*** MATERIAL FOR THIS EXERCISE Section Begins ***

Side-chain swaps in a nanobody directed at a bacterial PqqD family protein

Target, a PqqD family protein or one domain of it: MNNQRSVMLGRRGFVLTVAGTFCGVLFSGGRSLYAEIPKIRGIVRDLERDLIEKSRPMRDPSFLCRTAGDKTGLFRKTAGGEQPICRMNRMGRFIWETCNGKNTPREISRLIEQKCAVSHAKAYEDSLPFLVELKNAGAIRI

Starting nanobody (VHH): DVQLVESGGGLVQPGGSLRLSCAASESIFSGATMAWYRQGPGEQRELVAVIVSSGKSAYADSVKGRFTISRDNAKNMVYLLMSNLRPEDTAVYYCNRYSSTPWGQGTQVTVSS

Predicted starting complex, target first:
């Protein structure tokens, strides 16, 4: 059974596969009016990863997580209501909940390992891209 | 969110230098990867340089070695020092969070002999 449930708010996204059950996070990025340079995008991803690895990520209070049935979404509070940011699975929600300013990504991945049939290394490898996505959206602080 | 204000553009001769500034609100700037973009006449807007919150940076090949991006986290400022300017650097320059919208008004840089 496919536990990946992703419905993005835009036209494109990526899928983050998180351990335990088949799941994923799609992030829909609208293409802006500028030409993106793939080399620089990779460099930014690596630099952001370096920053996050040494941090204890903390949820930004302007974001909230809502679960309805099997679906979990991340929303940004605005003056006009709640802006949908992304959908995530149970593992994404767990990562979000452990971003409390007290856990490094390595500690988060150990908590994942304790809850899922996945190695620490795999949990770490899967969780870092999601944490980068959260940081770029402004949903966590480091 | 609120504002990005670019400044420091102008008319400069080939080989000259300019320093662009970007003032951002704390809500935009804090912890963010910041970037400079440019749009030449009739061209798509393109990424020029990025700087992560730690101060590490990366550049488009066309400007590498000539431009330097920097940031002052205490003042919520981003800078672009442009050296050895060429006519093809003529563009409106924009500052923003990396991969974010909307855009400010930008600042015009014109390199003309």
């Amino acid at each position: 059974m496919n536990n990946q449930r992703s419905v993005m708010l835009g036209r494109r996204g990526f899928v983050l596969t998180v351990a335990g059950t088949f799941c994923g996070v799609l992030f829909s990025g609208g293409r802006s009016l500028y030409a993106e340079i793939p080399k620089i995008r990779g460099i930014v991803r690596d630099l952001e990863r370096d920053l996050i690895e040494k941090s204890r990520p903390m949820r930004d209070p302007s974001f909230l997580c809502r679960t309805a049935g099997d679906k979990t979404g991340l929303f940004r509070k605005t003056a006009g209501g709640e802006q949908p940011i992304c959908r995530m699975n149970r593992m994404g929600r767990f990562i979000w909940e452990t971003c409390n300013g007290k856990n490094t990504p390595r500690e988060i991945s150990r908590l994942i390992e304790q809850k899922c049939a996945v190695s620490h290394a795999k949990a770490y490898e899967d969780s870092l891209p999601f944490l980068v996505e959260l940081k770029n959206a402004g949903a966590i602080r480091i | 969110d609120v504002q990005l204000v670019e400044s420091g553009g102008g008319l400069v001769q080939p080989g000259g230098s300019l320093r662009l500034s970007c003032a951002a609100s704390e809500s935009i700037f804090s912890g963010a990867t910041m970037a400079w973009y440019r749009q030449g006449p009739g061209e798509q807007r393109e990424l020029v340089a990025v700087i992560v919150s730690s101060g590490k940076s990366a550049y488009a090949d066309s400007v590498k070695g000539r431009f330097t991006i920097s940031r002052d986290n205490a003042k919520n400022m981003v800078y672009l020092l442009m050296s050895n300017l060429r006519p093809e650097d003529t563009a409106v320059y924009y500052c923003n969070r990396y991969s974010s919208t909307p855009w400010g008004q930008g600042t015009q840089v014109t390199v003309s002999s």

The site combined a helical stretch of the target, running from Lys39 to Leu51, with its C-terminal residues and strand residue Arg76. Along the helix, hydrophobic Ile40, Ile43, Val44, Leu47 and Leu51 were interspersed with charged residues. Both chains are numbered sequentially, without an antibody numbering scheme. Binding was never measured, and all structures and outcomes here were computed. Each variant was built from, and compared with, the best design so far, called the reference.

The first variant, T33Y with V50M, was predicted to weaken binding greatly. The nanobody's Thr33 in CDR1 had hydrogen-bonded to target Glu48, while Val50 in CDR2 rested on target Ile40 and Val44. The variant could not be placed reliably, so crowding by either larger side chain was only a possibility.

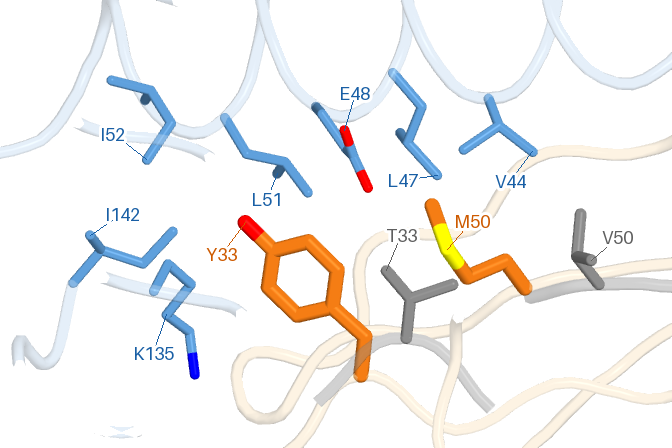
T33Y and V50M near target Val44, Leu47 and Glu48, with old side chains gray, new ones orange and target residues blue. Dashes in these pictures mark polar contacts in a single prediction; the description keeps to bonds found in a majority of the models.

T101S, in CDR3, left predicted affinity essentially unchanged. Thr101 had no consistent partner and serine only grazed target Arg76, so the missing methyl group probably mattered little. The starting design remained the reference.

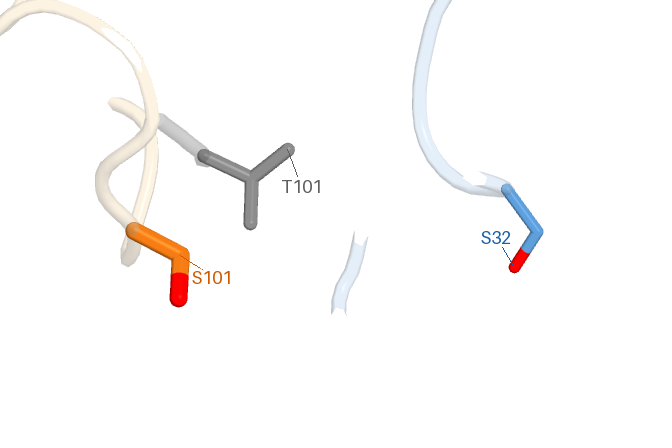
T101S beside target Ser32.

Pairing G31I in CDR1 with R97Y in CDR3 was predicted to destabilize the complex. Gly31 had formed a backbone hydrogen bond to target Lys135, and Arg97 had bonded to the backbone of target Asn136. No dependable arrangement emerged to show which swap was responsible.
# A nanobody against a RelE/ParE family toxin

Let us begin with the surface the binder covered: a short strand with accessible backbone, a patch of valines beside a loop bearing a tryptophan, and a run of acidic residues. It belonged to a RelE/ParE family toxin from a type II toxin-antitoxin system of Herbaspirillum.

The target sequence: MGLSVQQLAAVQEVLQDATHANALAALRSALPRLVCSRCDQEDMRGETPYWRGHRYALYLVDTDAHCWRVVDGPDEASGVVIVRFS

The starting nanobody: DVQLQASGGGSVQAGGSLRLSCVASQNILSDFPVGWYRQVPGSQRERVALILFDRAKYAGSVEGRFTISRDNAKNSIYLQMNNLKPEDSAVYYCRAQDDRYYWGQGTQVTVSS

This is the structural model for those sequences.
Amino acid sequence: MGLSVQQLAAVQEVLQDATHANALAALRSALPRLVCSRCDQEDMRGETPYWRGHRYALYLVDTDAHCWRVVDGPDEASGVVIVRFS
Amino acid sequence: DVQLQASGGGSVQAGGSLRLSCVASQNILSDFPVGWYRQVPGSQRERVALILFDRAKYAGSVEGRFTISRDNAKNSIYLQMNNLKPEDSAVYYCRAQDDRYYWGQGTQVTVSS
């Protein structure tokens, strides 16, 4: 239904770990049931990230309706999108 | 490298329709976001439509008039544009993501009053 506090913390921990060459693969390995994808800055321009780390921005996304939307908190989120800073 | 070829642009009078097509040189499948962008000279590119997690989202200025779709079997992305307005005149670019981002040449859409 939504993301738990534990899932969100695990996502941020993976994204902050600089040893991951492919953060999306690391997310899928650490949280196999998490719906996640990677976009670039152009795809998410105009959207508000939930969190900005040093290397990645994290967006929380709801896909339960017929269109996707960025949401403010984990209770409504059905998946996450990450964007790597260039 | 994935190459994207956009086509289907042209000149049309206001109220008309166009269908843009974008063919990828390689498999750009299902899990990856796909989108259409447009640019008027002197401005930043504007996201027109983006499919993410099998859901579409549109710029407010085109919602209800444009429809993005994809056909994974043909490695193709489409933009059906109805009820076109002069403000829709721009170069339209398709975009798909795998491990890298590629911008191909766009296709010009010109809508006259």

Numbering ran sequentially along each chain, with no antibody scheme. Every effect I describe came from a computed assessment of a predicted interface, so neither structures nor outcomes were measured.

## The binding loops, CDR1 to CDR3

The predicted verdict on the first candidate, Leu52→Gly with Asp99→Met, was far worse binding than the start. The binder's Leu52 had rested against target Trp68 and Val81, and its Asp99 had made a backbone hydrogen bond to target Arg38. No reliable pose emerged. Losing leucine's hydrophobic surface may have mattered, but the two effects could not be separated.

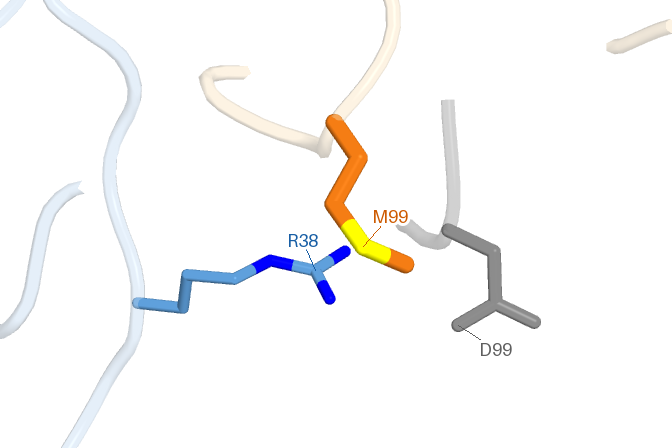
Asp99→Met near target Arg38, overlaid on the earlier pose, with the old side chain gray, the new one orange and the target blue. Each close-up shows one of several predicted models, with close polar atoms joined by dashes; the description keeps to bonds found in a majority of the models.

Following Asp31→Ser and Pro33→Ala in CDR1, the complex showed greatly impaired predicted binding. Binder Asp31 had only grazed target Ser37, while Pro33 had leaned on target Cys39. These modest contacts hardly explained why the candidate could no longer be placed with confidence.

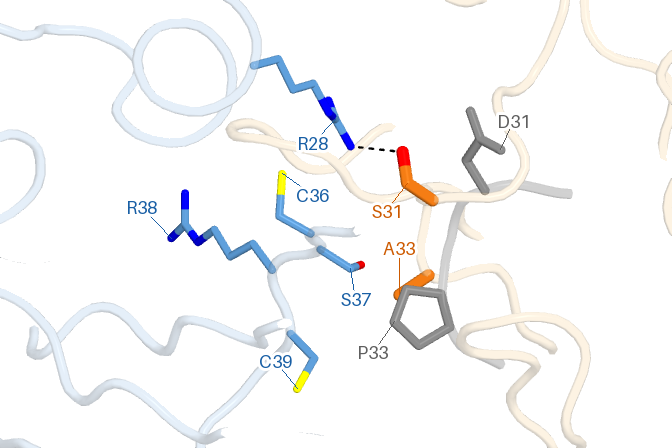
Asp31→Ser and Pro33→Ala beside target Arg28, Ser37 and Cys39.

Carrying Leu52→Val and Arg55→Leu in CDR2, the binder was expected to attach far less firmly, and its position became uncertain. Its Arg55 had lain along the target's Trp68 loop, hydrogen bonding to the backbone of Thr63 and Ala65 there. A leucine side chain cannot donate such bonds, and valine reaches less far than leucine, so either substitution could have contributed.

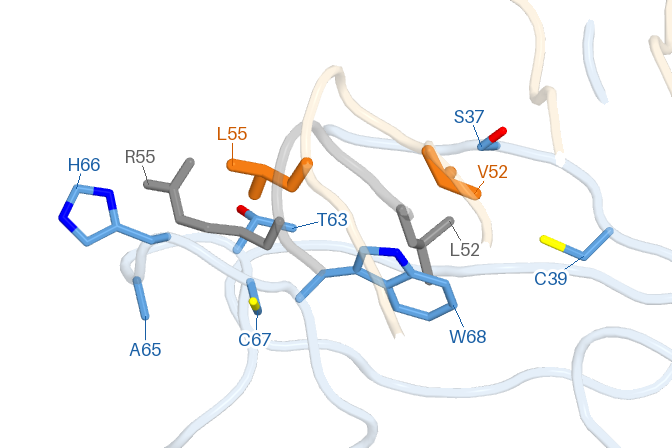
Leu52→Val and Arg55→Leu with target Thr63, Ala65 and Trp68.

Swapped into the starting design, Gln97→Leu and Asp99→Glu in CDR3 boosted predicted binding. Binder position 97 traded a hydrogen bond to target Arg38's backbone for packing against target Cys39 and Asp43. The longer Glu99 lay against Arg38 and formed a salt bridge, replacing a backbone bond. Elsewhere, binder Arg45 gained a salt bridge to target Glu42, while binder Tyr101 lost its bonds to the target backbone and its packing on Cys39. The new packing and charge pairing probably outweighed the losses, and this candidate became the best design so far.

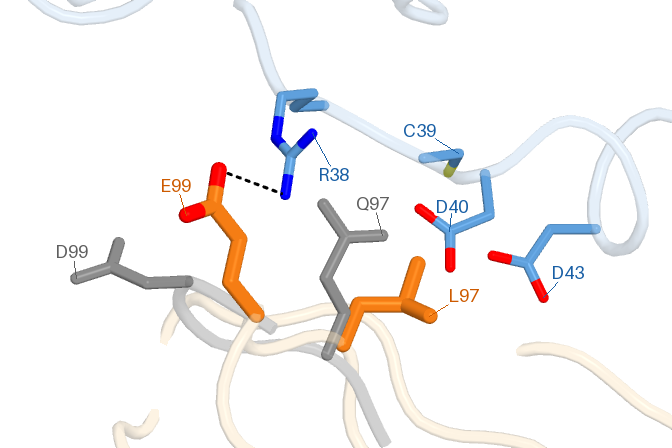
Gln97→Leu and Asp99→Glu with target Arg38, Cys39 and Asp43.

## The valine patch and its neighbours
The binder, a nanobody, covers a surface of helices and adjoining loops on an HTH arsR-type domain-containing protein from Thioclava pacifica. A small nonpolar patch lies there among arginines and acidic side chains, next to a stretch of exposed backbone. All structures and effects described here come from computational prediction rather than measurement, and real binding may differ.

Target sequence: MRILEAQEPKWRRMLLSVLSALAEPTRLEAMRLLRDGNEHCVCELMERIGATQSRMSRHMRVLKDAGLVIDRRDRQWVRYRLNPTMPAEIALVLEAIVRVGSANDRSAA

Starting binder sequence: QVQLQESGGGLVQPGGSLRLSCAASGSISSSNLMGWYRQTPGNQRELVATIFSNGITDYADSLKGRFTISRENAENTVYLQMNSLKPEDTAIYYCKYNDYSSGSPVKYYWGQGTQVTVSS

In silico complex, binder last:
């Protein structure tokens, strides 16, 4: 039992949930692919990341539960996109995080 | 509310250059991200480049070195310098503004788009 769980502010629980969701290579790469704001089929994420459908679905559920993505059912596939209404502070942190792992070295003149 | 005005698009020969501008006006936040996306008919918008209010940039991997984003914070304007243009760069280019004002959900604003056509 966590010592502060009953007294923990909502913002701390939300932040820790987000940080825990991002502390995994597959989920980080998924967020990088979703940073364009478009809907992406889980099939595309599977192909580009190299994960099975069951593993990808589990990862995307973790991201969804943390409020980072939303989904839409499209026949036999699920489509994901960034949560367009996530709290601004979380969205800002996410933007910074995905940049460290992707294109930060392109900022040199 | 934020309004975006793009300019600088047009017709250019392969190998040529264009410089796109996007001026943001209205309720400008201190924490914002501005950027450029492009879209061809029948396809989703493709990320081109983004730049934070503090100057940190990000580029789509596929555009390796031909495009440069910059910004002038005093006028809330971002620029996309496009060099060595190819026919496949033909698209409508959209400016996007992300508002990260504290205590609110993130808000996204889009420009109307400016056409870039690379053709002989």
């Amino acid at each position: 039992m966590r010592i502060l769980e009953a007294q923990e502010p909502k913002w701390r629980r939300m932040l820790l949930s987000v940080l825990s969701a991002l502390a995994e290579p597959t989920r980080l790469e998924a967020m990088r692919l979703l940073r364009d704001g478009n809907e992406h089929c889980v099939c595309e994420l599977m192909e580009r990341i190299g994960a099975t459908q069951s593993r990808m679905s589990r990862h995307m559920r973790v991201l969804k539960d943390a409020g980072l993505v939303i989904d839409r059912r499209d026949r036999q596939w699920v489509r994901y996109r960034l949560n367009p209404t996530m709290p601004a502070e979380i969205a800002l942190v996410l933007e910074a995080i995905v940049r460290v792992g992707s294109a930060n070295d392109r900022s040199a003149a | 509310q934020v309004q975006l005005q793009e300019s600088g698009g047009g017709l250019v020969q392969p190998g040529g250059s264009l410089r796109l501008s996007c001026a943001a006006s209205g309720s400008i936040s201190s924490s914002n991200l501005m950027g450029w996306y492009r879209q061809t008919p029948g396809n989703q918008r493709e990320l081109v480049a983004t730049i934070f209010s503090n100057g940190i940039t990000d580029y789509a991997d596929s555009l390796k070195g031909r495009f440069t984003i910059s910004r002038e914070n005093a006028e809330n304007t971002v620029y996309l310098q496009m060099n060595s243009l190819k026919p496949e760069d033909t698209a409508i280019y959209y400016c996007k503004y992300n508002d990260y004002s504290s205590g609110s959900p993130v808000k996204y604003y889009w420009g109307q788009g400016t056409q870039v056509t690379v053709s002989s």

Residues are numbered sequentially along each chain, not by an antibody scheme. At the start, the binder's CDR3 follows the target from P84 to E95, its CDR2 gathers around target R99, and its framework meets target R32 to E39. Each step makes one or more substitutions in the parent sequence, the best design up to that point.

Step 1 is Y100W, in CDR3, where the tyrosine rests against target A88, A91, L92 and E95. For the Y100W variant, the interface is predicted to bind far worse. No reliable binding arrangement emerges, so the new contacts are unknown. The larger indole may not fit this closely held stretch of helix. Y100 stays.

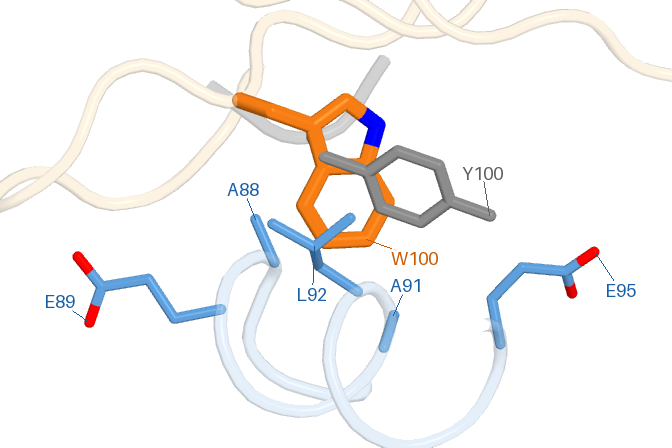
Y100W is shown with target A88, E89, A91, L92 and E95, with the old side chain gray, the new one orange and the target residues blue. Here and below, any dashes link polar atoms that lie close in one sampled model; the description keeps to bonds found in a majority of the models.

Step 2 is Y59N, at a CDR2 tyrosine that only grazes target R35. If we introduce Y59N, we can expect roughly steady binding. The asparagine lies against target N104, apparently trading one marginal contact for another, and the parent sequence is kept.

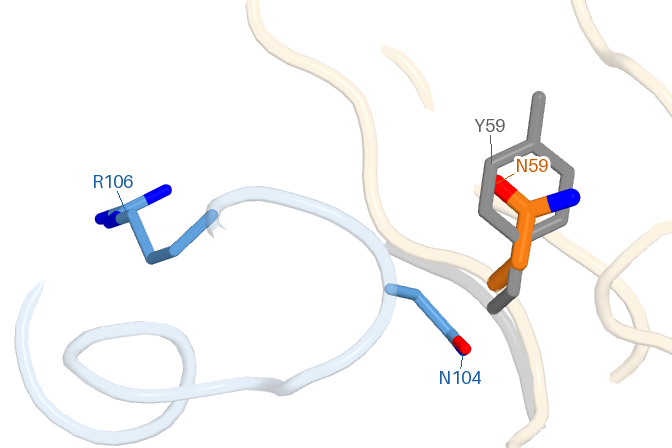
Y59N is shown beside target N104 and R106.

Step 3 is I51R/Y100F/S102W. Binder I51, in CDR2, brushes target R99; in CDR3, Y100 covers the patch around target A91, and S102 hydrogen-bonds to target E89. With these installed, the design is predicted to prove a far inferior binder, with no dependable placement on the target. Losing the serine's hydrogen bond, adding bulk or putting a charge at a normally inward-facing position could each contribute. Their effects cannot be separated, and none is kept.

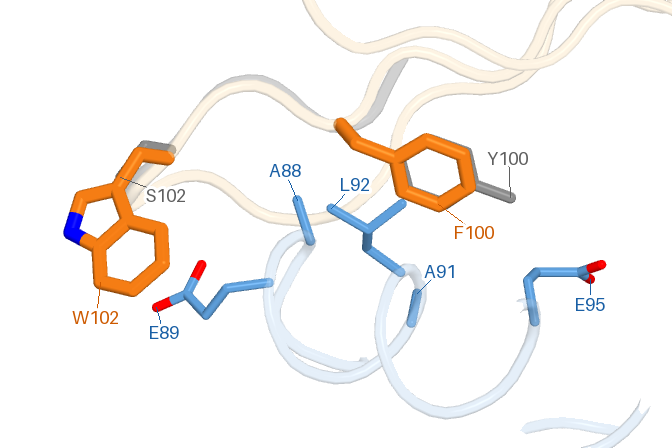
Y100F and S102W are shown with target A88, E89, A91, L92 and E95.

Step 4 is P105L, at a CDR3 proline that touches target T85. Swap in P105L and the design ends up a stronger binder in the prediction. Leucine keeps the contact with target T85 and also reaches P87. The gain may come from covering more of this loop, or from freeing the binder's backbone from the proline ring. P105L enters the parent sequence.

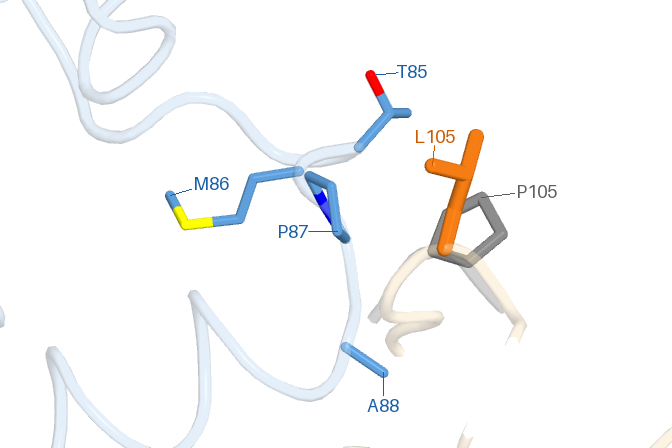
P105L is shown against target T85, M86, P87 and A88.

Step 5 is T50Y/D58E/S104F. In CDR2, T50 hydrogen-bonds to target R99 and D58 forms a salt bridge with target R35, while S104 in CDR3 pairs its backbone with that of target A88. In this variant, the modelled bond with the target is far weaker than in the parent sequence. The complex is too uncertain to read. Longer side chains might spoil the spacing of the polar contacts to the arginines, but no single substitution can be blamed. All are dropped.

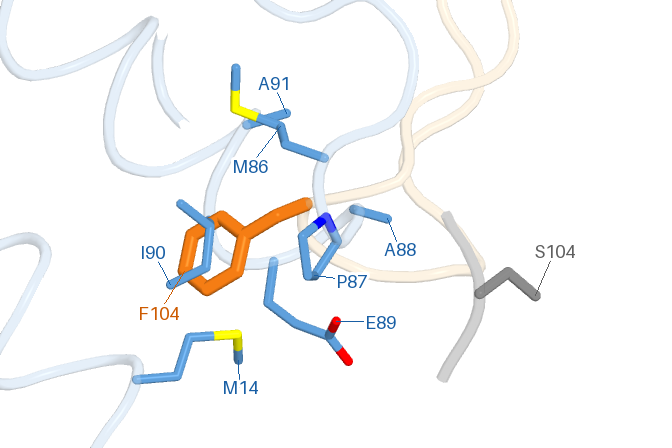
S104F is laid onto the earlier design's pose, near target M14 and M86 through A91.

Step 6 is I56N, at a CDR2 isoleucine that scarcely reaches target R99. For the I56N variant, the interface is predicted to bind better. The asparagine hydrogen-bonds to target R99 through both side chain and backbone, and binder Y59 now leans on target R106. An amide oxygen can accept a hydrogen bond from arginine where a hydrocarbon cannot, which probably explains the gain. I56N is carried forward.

*** MATERIAL FOR THIS EXERCISE Section Ends ***

Each line in the records that carries "beside" must be copied out.

(ANSWER TO THIS PROBLEM)
T101S beside target Ser32.
Let us begin with the surface the binder covered: a short strand with accessible backbone, a patch of valines beside a loop bearing a tryptophan, and a run of acidic residues. It belonged to a RelE/ParE family toxin from a type II toxin-antitoxin system of Herbaspirillum.
Asp31→Ser and Pro33→Ala beside target Arg28, Ser37 and Cys39.
Y59N is shown beside target N104 and R106.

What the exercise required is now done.